** Task material follows **

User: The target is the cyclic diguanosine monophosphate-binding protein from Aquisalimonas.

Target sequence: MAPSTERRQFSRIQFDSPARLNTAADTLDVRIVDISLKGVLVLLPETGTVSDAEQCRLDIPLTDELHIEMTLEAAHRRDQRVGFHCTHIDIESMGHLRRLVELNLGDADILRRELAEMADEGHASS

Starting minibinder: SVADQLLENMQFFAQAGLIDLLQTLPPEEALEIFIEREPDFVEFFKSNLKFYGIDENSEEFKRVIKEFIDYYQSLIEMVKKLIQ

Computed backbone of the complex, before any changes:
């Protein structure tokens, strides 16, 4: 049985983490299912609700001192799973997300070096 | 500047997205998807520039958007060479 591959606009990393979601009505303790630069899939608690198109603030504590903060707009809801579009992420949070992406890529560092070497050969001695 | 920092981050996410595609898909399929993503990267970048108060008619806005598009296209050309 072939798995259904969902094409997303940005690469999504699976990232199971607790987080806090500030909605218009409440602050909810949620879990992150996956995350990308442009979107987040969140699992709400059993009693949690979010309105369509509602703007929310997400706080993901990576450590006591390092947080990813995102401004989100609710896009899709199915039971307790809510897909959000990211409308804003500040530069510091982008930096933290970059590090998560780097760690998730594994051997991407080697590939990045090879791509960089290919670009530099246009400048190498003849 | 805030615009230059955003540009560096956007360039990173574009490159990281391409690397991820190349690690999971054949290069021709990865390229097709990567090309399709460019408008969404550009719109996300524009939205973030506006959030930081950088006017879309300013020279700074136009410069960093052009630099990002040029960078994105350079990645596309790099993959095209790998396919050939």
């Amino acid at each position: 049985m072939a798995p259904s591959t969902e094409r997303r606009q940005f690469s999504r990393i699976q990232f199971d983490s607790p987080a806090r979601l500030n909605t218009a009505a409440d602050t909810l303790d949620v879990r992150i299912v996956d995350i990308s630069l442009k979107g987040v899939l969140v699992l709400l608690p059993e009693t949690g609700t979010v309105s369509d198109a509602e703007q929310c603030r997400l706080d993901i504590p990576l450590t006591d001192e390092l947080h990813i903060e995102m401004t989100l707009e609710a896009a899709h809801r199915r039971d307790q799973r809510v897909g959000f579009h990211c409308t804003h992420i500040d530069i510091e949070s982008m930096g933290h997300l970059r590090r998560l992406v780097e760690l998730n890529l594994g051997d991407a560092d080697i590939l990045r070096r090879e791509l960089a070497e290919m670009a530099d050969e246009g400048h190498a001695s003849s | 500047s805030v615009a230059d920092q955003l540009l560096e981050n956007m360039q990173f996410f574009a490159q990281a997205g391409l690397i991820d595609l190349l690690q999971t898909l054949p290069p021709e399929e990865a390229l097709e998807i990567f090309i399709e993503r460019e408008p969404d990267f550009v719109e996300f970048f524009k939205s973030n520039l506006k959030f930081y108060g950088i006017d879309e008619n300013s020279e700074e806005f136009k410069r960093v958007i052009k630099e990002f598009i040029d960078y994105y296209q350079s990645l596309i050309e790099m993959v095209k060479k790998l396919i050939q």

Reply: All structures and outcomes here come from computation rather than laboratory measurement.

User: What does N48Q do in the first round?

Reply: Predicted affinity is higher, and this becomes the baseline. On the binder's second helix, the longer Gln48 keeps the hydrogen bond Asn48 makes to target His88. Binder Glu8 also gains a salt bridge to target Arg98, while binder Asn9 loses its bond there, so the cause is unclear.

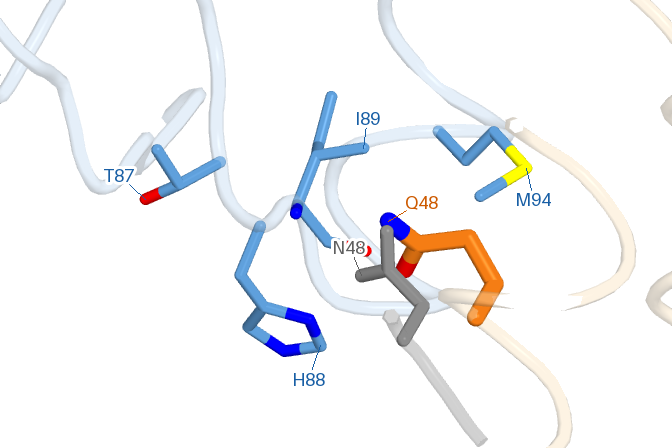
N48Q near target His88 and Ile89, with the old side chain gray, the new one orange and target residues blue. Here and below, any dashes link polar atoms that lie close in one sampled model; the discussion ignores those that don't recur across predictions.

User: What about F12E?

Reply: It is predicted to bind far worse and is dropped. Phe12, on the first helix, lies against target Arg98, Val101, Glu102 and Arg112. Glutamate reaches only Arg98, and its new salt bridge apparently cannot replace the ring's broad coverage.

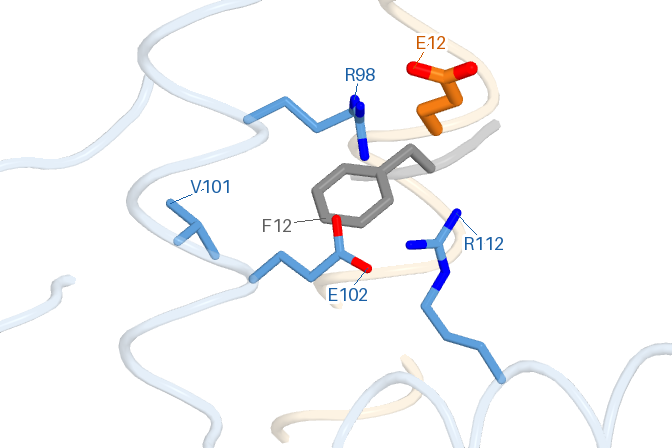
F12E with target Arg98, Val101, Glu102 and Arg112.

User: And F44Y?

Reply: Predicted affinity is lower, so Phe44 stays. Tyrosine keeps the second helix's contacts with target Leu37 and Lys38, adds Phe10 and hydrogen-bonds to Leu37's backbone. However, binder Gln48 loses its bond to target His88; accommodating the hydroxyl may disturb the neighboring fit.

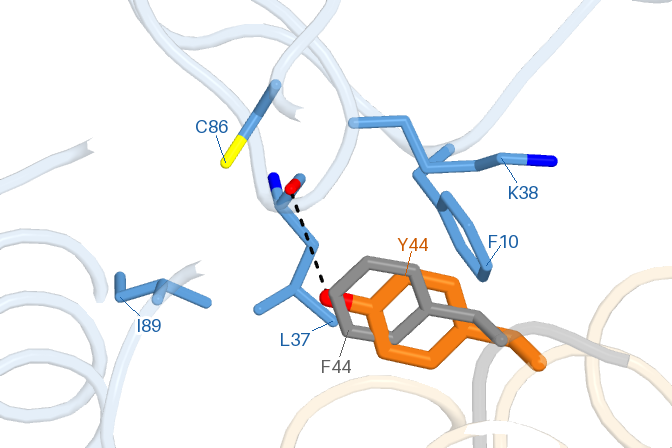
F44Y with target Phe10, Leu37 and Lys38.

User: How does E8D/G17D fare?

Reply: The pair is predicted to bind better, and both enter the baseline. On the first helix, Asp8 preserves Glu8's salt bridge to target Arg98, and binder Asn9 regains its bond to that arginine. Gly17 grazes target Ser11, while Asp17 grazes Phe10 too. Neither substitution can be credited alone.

** End of Task material **

* **Task brief**
Read through the entries above, and wherever a line holds the string "What", copy it.

* **Problem solution**
User: What does N48Q do in the first round?
User: What about F12E?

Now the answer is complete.